Análise de Riscos e Tratamento: A avaliação e análise do risco é o primeiro passo a ser seguido para a definição do tratamento que será dado a determinado risco identificado. A
avaliação deve contemplar no mínimo as seguintes etapas:
.
(1) determinação do potencial efeito do risco, que compreende o grau de exposição da operadora àquele risco, ou seja, a sua probabilidade de ocorrência e seu impacto (incluindo
impacto financeiro); (2) avaliação de eventual interdependência - os eventos são independentes ou um determinado evento pode gerar múltiplos impactos; (3) Priorização dos Riscos a
serem tratados - além da probabilidade de ocorrência e potenciais impactos, a priorização dos riscos também deve levar em consideração critérios subjetivos tais como segurança, aspectos
reputacionais e vulnerabilidade da operadora; e (4) definição do tratamento que deve ser aplicado aos riscos identificados ou justificativas para não tratá-los - após uma análise custo-
benefício, por exemplo.
.
Uma primeira abordagem deve adotar uma visão mais qualitativa sobre os objetivos estratégicos da operadora e os impactos dos eventos de riscos sobre eles.

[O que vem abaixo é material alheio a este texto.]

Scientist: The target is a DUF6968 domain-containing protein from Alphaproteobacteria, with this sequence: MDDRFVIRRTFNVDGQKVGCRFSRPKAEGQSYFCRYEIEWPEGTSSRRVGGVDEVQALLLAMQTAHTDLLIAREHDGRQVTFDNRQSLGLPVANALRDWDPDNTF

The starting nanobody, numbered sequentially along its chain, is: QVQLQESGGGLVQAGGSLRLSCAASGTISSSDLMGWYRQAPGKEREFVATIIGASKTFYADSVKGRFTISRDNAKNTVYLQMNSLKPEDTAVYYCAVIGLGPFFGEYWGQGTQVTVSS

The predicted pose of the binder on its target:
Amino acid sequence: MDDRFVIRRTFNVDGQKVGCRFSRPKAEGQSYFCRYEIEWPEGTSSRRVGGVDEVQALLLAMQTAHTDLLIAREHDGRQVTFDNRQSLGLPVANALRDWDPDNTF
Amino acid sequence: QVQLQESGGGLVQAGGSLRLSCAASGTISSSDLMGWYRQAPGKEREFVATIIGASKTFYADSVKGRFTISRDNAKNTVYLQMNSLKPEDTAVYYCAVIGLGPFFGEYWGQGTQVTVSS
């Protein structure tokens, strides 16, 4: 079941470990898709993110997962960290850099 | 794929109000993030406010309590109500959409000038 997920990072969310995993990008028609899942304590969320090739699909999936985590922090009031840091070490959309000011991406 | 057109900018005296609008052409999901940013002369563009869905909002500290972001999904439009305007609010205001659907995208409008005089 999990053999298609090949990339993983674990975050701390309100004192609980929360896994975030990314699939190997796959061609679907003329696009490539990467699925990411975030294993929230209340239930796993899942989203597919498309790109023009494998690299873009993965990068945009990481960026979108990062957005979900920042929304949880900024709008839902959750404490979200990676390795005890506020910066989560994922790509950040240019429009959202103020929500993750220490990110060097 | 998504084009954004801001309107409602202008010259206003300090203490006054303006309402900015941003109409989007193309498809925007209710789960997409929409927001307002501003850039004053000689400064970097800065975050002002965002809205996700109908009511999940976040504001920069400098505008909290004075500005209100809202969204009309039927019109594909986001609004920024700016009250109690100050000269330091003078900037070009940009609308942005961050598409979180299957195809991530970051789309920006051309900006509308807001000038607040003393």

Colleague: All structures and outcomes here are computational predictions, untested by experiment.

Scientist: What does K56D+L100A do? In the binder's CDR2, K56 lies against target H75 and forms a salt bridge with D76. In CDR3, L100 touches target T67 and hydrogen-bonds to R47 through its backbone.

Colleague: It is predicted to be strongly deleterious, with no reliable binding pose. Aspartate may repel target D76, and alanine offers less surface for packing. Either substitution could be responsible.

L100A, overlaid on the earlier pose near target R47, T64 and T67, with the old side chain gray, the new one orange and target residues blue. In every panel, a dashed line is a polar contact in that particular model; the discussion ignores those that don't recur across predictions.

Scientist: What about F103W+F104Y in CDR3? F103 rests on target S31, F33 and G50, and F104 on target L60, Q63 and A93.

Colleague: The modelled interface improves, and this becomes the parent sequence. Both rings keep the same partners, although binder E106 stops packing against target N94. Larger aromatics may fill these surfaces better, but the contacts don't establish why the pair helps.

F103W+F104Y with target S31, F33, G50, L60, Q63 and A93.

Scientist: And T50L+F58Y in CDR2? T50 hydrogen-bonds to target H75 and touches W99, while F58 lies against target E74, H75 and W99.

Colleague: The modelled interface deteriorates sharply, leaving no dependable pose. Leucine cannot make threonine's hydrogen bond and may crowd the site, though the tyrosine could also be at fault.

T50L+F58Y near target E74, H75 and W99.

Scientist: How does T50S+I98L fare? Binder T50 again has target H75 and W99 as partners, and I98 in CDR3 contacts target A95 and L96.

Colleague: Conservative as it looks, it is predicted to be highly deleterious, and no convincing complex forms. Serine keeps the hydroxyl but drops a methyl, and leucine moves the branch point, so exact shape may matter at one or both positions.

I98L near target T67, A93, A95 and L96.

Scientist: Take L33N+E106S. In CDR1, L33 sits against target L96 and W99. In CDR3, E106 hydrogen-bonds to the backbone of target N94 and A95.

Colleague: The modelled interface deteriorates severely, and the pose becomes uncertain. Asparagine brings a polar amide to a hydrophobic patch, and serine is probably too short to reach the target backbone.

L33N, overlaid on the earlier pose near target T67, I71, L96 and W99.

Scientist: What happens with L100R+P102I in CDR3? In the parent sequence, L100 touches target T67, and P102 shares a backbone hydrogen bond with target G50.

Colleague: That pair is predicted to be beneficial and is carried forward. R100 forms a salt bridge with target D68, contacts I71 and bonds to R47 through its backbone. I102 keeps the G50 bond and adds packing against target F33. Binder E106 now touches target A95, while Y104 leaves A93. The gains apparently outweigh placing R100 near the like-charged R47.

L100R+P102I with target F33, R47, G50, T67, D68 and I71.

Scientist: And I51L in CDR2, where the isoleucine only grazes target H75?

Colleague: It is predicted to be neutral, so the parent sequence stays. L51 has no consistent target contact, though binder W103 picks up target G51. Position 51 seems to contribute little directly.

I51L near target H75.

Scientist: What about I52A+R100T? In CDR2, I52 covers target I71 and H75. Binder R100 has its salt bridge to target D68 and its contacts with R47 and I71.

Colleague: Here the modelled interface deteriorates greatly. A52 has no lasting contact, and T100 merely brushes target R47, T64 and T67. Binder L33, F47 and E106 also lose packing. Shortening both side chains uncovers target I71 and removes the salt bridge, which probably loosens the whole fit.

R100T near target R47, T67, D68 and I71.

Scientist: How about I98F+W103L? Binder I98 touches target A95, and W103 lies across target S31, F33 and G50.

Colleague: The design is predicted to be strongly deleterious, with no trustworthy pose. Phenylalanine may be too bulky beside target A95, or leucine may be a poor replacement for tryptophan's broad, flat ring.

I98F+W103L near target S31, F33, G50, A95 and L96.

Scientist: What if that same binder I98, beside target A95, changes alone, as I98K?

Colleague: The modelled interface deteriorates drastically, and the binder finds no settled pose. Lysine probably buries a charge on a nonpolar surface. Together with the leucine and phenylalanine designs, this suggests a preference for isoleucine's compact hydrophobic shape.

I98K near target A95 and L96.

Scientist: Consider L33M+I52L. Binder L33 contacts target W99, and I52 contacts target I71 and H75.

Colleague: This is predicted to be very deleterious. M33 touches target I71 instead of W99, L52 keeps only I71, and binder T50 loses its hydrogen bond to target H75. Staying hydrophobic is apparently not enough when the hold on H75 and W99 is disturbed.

Uma das formas
de avaliação/análise qualitativa seria através de um Mapa de Avaliação de Riscos de forma a facilitar a priorização da gestão dos riscos e a definição de tratamento que deve ser dado
a cada um dos riscos identificados. O Mapa de Avaliação é um esquema gráfico contendo o impacto do evento e a probabilidade de ocorrência. Por exemplo: exposição aceitável X média
probabilidade de ocorrência.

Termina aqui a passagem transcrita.